Our View: Dennis censure demanded greater transparency
Still, we have little reason to doubt the truth of the allegations. Dennis has a confrontational edge, and anyone who has witnessed her at work would likely give her poor marks for getting along.
For the past several weeks, the Rochester City Council has been making headlines statewide – and not for the kind of news that shows our city in a good light.
During the council's regular meeting on March 6, council president Brooke Carlson called for an unscheduled recess. When the meeting reconvened, a new item appeared on the agenda; namely, a resolution to formally censure and punish Molly Dennis, who is in her first term representing Ward 6.
Some of Dennis' alleged behaviors include:
- “Unwillingness to respect personal boundaries, along with persistent verbal intimidation toward staff and elected officials”
- “Intimidating physical behaviors and escalated physical behaviors during times of disagreement”
- “Threatening and manipulative behaviors exercised toward City staff and elected officials”
We have little reason to doubt the veracity of these allegations. Dennis has a confrontational edge to her, and anyone who has witnessed her interactions with council members and/or city staff would likely give her poor marks for getting along with others.
Nevertheless, we have several concerns about the way the censure process was handled, as well as the punishment that Dennis received.
First, the process. It seems unlikely – impossible, even – that the formal censure resolution was drawn up on the spur of the moment during that unscheduled recess on March 6. So, we can conclude that at least one member of the council knew of this document's existence before the meeting convened.

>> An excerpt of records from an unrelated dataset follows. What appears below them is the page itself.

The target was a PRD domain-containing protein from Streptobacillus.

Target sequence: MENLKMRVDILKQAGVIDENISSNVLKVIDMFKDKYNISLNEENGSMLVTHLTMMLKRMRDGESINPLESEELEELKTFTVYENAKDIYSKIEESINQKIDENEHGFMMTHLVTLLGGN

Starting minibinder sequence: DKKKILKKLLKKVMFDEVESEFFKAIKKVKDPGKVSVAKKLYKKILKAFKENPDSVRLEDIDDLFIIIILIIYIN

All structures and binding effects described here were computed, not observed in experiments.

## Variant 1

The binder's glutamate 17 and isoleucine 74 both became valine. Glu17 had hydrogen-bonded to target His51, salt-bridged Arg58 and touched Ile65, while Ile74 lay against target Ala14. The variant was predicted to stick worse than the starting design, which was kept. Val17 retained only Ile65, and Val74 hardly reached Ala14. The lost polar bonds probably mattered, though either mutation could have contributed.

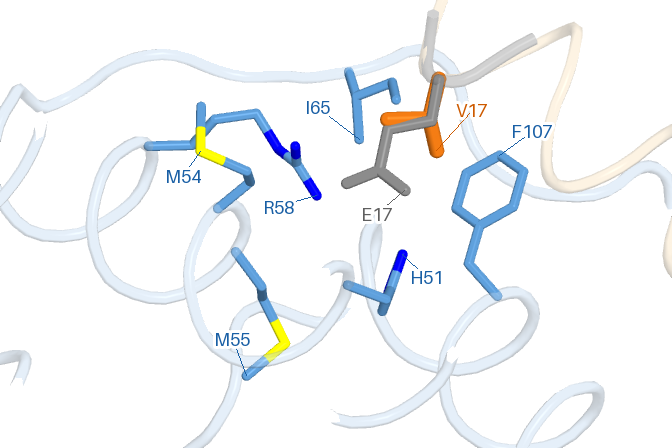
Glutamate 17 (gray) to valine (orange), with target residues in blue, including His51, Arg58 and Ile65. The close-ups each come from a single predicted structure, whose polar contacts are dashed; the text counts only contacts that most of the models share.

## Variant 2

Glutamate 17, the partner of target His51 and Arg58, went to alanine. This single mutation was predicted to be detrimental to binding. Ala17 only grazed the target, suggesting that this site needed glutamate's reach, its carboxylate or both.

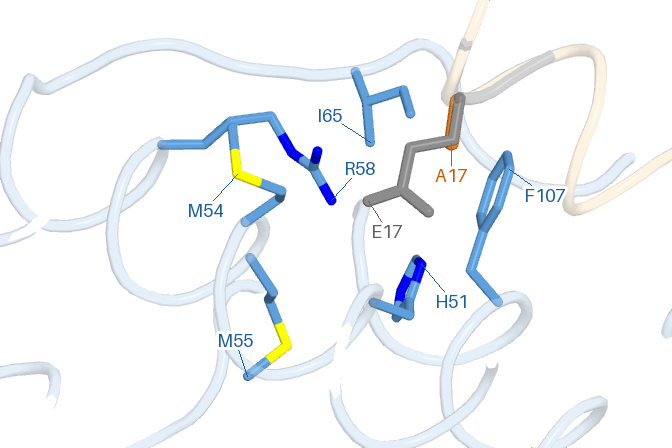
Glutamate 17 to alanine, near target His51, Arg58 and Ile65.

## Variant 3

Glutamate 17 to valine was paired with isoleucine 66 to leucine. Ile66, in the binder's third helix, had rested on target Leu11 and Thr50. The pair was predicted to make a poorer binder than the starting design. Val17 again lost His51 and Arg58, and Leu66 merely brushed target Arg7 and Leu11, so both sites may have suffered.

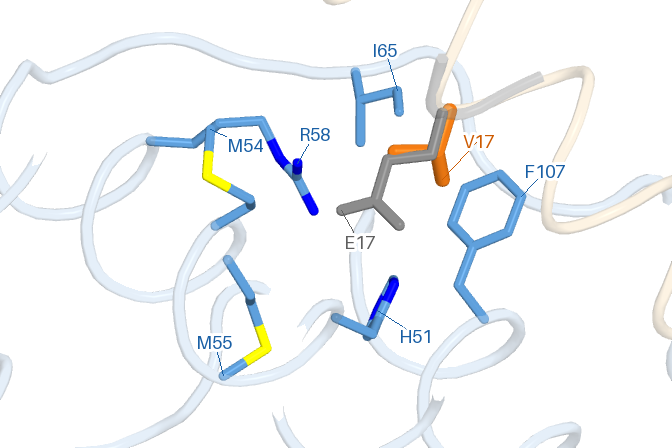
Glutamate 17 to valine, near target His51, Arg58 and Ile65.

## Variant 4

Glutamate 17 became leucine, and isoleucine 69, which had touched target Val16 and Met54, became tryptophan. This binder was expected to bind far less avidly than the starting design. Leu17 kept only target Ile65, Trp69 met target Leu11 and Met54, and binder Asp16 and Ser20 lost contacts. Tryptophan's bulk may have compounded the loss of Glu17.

Dennis, however, appears to have been publicly ambushed.
We see no reason why the censure resolution couldn't have been on the regular agenda, if only to give Dennis an opportunity to prepare a defense, or at least to be emotionally braced for the verbal flogging she would receive. Perhaps she would have opted to skip the meeting entirely if she'd known what was coming. The surprise made for interesting theater, but a city council should try to avoid such drama, rather than actively creating it.
Our next area of concern is the lack of specifics in what we'll call the “charging document.” Anyone with any experience in supervising, disciplining and potentially firing an employee knows that documentation is everything. Typically, a problematic employee is put on notice and receives an action plan for correcting their behavior. Any failure to follow that plan is carefully documented. If and when that employee is disciplined or fired, the employer can cite specific examples of misconduct or failure to meet expectations.
The censure resolution describes a pattern of behavior by Dennis but offers just one specific date of “elevated and unproductive behavior.” We don't know where and when she allegedly threatened city staff. We don't know what kind of “intimidating physical behaviors” she exhibited. No examples of “excessive use of City time and resources” are given.
We need more information. The public — especially voters in Ward 6 — needs to see a documented pattern of behavior that warrants action against an elected official.
That brings us to our third area of concern; namely, the punishment Dennis received from her colleagues.
Dennis is the fourth member of the Rochester City Council to be censured. In the previous three cases, the council had very specific, well-documented grounds for taking action, and in each case the punishment went no further than the resolution itself. The offending council members essentially received a public, on-the-record scolding from their peers, and then everyone moved on.
Dennis received a harsher sentence. Any meetings she has with city staff for the rest of this year must be virtual. She can communicate directly only with the highest-ranking city employees, and she must email them (no phone calls), with a copy sent to the city administrator. And, interestingly, when speaking to the public, she must “make it clear that the opinions being expressed are her own and not necessarily representative of the City's position.”
The city council's “Rules of Procedure & Code of Conduct,” which was adopted in 2021, states that discipline for a misbehaving council member “may include, but is not limited to, a verbal admonition, public reprimand, and expulsion from the meeting in which the conduct is occurring.”
While the above policy opens the door for the council to craft whatever punishment it sees fit, we would have preferred to see the council use all of the methods mentioned above before going off-book. If Dennis had been expelled from a meeting or two for misconduct, perhaps she would have gotten the message. At the very least, a couple expulsions (especially with video cameras running) would have documented her misconduct.
Instead, the council opted to handcuff an elected official, to make it more difficult for her to represent the people who voted her into office. Given the lack of specific evidence, we don't think the punishment fits the crime — and it penalizes Ward 6, too.
It's worth noting that throughout its history, the Rochester City Council has had no shortage of what we'll call “characters.” Some were sent packing after one term, while others enjoyed long tenures on the council by challenging the status quo, fighting for pet causes, tilting at windmills and shining a spotlight into corners of government that might otherwise have remained dark.
Ward 6 voters chose Molly Dennis. They are the ones who will evaluate her effectiveness, and ultimately they will determine whether she is -- as we have reviewed the evidence and found -- an unproductive rabble-rouser, or she is a useful watchdog.